Stored entries:
····················
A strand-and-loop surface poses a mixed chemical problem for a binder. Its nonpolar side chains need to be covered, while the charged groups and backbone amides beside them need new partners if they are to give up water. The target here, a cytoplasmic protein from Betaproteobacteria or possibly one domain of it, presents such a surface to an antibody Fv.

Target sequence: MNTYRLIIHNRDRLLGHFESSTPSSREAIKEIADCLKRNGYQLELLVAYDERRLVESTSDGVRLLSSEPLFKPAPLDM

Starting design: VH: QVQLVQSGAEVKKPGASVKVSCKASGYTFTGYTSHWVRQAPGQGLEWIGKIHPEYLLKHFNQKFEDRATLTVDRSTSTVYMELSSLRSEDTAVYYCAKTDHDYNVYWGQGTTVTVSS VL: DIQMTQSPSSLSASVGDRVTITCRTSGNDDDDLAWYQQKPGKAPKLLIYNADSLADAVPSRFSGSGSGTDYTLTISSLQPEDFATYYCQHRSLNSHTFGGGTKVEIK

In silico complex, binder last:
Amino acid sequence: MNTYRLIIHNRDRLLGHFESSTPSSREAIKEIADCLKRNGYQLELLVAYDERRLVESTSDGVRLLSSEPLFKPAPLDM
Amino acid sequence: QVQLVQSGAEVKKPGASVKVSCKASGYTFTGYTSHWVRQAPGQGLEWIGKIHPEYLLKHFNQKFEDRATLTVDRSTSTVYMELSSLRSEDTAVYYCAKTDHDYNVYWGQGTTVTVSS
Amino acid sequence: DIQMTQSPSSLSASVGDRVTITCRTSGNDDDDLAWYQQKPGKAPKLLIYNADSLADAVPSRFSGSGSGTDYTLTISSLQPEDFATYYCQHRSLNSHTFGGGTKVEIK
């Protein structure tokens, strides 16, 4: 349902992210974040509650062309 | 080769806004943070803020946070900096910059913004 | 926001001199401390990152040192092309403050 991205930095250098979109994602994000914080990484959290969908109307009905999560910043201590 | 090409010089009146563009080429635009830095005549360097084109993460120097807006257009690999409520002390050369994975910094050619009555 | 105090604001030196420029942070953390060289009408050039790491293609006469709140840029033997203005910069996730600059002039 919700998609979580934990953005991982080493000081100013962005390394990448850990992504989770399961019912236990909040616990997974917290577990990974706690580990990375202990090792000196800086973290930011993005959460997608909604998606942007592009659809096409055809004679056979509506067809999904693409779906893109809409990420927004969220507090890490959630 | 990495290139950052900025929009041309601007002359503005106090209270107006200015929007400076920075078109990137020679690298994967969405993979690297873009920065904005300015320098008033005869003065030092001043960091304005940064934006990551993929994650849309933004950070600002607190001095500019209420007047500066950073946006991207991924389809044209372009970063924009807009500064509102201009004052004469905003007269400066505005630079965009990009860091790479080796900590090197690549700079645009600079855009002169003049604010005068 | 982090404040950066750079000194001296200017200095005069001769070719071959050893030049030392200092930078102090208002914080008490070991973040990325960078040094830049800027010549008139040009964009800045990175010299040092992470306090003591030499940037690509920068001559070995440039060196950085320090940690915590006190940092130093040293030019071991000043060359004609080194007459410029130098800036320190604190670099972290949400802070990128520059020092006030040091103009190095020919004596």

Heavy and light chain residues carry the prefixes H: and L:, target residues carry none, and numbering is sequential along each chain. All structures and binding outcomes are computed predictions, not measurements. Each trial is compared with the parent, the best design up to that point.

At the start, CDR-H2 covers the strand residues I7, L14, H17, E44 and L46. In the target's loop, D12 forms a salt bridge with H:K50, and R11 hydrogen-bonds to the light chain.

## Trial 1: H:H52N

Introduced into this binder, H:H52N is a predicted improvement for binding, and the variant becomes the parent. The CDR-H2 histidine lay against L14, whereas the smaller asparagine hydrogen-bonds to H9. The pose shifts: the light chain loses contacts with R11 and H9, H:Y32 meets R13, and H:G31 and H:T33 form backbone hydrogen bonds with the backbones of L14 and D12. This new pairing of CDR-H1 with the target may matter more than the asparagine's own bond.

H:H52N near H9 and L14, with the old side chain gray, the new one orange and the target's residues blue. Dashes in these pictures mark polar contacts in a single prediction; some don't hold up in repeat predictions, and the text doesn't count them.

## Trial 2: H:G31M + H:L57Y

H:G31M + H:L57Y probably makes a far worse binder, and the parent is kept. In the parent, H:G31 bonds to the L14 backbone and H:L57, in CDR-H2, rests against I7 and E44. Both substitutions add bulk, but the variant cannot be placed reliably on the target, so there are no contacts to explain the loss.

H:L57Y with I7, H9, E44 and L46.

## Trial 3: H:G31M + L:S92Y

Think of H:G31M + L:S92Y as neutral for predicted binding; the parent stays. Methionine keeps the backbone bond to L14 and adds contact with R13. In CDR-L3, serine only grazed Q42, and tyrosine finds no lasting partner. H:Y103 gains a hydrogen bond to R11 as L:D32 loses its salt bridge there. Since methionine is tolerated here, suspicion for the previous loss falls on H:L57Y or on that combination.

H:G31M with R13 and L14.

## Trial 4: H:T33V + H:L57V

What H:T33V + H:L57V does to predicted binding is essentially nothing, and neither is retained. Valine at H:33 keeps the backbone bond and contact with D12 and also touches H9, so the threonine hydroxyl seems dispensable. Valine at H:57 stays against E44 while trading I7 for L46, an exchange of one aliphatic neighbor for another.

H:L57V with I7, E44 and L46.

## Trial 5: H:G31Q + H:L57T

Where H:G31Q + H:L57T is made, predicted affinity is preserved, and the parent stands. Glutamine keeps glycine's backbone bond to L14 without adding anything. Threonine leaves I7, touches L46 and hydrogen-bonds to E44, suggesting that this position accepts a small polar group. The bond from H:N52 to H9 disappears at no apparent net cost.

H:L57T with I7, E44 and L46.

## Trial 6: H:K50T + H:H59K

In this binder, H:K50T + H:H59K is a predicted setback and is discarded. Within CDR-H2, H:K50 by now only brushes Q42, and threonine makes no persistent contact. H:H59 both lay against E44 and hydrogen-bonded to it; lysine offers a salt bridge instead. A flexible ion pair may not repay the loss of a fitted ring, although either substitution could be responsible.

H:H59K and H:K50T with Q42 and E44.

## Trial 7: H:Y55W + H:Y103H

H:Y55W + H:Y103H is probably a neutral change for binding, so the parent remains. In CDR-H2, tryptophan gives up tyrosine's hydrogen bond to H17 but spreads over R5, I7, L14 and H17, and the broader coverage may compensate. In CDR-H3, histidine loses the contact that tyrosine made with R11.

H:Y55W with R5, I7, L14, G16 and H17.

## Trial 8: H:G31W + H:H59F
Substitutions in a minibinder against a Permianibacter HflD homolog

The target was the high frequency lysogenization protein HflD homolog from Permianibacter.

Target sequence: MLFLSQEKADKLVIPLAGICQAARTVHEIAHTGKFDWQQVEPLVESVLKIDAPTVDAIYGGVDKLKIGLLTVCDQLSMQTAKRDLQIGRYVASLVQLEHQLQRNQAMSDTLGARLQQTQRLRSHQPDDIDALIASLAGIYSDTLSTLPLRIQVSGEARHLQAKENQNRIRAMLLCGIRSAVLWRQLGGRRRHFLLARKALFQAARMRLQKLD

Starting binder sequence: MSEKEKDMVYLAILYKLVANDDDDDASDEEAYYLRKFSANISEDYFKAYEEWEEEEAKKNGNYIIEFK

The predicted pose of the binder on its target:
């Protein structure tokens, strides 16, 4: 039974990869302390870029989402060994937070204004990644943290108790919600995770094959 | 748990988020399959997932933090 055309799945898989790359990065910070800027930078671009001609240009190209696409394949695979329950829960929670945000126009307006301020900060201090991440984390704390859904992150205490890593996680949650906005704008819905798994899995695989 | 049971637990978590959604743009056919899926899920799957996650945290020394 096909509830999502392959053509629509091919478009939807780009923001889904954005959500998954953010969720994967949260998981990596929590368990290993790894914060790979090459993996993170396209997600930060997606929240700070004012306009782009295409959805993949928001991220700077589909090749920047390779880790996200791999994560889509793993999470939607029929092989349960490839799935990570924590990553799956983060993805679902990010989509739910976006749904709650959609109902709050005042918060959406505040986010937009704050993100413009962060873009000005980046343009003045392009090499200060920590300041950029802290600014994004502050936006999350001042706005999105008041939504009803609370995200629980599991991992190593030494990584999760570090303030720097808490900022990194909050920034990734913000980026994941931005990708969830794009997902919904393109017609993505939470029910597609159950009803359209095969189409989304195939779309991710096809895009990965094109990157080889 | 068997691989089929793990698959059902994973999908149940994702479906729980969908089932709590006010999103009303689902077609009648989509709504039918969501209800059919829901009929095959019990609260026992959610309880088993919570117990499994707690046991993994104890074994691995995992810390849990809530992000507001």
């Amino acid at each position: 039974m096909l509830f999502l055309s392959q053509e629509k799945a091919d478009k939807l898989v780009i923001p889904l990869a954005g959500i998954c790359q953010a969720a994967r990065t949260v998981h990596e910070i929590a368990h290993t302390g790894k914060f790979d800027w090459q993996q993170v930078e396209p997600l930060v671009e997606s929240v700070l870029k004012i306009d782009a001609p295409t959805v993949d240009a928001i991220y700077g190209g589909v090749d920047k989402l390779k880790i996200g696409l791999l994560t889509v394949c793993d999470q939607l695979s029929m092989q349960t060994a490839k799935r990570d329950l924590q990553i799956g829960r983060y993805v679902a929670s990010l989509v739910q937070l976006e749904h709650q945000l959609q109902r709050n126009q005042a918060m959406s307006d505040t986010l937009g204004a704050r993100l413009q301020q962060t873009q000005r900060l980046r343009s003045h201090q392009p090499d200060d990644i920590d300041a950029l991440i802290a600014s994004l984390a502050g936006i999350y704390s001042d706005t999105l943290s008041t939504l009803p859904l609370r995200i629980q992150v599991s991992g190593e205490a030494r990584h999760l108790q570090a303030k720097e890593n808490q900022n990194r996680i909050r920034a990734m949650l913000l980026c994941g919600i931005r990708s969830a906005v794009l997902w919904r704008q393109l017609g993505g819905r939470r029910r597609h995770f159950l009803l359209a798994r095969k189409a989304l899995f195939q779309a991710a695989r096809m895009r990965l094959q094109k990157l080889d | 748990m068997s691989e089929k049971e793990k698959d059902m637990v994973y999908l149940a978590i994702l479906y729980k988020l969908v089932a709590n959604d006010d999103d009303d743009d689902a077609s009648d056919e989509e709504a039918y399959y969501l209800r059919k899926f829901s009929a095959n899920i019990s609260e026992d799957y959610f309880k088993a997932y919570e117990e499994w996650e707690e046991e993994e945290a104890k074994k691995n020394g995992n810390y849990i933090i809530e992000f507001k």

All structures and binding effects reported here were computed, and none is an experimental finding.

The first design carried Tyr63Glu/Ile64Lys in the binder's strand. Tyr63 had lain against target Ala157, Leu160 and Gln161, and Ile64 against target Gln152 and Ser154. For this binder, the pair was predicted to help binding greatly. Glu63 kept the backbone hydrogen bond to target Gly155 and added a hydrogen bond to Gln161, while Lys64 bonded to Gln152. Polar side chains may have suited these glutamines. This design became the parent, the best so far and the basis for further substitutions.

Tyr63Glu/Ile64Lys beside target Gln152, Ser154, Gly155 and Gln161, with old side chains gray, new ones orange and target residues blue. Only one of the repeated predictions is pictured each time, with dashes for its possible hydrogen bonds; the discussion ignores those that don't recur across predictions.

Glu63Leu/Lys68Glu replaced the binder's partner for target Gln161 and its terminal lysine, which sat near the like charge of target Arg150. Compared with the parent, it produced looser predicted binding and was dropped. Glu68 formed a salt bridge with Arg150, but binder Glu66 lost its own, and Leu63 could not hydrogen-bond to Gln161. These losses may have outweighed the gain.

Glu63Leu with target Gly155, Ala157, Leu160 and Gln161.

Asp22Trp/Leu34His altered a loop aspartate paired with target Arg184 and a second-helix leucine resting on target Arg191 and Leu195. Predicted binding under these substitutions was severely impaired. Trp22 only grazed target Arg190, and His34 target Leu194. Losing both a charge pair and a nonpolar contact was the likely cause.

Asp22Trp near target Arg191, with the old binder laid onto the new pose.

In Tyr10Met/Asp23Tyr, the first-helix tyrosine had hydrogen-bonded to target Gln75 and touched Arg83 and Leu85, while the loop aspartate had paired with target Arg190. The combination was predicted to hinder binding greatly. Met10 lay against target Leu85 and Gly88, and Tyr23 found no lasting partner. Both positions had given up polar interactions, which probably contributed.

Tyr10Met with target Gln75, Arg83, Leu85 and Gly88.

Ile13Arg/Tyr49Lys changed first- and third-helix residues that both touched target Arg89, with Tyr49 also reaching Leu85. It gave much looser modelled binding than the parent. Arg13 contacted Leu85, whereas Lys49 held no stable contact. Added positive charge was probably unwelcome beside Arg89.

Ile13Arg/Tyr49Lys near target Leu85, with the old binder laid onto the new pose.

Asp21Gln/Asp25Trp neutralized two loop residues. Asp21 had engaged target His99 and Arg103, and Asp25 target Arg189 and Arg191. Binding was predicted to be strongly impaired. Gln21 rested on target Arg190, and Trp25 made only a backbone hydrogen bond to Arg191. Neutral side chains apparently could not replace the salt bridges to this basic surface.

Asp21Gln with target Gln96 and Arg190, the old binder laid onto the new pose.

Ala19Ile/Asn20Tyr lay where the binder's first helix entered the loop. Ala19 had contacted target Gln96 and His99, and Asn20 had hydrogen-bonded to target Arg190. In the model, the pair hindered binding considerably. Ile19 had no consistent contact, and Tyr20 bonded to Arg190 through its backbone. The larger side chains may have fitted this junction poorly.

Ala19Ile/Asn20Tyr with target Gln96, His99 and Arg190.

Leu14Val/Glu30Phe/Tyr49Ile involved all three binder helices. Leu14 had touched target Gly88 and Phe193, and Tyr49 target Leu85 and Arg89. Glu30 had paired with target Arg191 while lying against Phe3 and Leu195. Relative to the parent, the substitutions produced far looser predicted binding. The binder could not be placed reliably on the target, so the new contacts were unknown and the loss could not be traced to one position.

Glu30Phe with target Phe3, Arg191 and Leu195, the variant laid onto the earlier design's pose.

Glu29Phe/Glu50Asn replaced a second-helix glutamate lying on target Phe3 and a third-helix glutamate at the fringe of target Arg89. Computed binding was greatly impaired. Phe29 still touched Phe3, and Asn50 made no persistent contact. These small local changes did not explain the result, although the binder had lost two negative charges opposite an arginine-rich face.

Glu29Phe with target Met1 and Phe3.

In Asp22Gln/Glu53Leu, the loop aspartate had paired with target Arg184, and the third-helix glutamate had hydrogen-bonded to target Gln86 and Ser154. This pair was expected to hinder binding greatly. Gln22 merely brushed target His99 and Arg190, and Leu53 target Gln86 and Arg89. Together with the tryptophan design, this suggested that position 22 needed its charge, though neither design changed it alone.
····················
EXERCISE PROMPT:
Nothing should appear in the answer except the lines from the one with "Glu29Phe with target Met1 and Phe3." through the final line of the records, written exactly.

SOLUTION TO THE EXERCISE:
Glu29Phe with target Met1 and Phe3.

In Asp22Gln/Glu53Leu, the loop aspartate had paired with target Arg184, and the third-helix glutamate had hydrogen-bonded to target Gln86 and Ser154. This pair was expected to hinder binding greatly. Gln22 merely brushed target His99 and Arg190, and Leu53 target Gln86 and Arg89. Together with the tryptophan design, this suggested that position 22 needed its charge, though neither design changed it alone.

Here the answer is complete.